Thursday, July 26, 2007

The Sounds of Science




Sometimes a (rather lengthy) trip down memory lane is tied to music. Other times it is inextricably knotted up with it. No one hates untying knots more than I do, so I'll just let the experts handle it...

Love songs, hate songs, blues. It's all about those big experiences in life. When words matter it's because the listener can relate to either the pain or the joy with the singer. So I think that's true. A lot of what inspires music is emotion and your memory of those emotions and your anticipation about future emotions… I think it's more than repetition. I can imagine at a concert where you've got the musician up onstage, and there's a lot of intensity and the music is loud and driving and the crowd is swaying and the guy is dancing around onstage. There's a lot of stuff going on. Emotional upheaval like that is very good at storing memories. There's a very famous study from Columbia in the '60s, where they took people and gave them a shot of adrenaline, which revved them up, and then put them into a room of sad people, happy people or neutral people. If you had the injection you came out feeling the mood of the room you were in. Revving you up like that and putting you into a particular context creates emotions that are appropriate to that context. Your memories will automatically be stored more strongly because of the emotional arousal.
--Joseph LeDoux, Professor of Science at NYU's Center for Neural Science

Check out the full interview here.

Sounds about right so far. And what say you, Daniel Levitin?
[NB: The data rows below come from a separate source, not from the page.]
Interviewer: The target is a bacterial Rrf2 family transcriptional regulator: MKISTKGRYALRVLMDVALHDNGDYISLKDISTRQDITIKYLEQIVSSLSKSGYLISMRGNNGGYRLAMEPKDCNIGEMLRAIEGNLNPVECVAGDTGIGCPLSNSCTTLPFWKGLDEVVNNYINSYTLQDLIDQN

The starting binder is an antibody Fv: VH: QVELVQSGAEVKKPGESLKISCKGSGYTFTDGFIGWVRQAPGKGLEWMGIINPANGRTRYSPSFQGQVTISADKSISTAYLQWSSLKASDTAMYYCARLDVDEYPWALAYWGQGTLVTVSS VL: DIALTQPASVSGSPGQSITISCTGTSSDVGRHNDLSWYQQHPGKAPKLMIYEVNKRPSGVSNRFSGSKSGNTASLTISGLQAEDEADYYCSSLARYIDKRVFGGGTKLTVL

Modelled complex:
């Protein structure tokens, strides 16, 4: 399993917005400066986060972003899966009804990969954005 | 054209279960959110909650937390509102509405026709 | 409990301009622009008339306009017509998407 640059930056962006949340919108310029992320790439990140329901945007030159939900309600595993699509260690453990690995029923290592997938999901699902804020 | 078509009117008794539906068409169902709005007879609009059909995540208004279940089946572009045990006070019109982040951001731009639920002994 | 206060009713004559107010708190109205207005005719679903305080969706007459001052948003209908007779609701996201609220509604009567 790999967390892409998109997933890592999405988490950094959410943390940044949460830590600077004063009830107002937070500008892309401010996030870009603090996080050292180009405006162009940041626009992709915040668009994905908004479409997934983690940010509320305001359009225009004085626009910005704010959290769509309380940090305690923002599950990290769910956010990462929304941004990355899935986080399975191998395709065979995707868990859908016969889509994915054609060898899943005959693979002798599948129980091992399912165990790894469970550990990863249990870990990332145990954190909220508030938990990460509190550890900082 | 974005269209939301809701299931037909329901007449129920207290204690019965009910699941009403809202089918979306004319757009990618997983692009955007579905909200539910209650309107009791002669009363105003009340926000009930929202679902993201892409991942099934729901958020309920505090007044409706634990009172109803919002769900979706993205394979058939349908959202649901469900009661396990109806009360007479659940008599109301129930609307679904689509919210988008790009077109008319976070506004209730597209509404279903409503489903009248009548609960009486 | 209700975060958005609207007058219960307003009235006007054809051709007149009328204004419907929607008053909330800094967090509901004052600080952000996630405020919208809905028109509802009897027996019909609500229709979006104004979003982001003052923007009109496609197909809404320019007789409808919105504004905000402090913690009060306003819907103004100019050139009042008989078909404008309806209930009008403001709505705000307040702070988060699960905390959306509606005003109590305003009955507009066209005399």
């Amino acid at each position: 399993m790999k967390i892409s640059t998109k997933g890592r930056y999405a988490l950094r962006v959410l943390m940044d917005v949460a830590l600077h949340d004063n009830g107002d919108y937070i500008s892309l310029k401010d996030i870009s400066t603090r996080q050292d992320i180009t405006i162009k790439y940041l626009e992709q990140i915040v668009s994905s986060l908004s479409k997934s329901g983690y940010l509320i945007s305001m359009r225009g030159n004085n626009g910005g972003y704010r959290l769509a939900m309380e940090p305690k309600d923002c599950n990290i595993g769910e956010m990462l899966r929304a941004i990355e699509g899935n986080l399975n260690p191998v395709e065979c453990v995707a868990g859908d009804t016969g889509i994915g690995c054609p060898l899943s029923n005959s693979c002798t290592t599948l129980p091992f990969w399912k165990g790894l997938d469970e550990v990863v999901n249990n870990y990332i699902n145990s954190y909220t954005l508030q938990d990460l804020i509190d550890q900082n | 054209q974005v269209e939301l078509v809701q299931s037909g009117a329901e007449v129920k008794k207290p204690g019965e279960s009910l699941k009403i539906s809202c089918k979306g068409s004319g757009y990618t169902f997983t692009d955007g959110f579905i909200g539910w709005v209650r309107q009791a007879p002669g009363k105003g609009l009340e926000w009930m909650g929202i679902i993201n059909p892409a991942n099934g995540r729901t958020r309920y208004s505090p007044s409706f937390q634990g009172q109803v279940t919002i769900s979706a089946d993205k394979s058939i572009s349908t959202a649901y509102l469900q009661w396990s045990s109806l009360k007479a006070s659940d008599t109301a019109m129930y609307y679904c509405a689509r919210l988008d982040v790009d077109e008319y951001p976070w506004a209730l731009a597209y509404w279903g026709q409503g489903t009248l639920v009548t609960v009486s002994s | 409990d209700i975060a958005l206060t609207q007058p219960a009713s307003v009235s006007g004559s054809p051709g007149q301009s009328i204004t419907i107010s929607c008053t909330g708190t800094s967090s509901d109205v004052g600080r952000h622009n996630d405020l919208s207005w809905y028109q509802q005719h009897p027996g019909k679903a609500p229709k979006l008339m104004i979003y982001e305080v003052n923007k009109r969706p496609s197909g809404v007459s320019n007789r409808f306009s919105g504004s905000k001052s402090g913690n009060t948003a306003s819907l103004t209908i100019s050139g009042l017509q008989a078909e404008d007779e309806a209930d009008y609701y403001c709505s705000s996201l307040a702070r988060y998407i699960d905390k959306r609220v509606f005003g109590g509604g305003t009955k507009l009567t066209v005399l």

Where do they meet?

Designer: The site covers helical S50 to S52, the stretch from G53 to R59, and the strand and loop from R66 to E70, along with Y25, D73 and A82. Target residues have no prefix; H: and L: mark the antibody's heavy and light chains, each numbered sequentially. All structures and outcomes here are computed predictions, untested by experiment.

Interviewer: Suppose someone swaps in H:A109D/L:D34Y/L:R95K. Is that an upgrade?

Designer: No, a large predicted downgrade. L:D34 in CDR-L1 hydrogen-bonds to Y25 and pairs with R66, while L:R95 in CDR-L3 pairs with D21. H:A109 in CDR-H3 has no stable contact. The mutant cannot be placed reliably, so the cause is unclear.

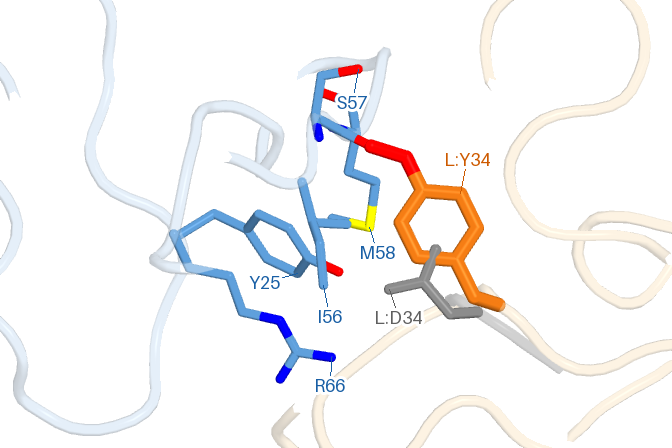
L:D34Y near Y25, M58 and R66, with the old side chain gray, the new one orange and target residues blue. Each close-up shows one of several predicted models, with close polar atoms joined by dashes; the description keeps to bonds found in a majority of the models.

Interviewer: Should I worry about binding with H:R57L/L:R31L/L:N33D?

...when we're imagining music, it uses the same neurons and circuits as when we're actually hearing it. They're almost indistinguishable. So when you're imagining or remembering something, it could be music or a painting or a kiss, disparate neurons from different parts of your brain get together in the same configuration they were in when you experienced it the first time. They're members of a unique set of neurons that experienced that first kiss or that first bungee jump or whatever it is that you're recalling.

Actually, it's in the word "remember"—you're re-membering them. You're making them members of this original set again. I think that's what memory is.

More of these thoughts (and sounds) on the brain and music continue in this video. And, yes, from here on out we can just assume that David Byrne is an expert on anything he damn well pleases to speak about. (For proof of this, a transcript of the fuller, hour-long conversation between Byrne and McGill University Psychology Professor Daniel Levitin can be found here.)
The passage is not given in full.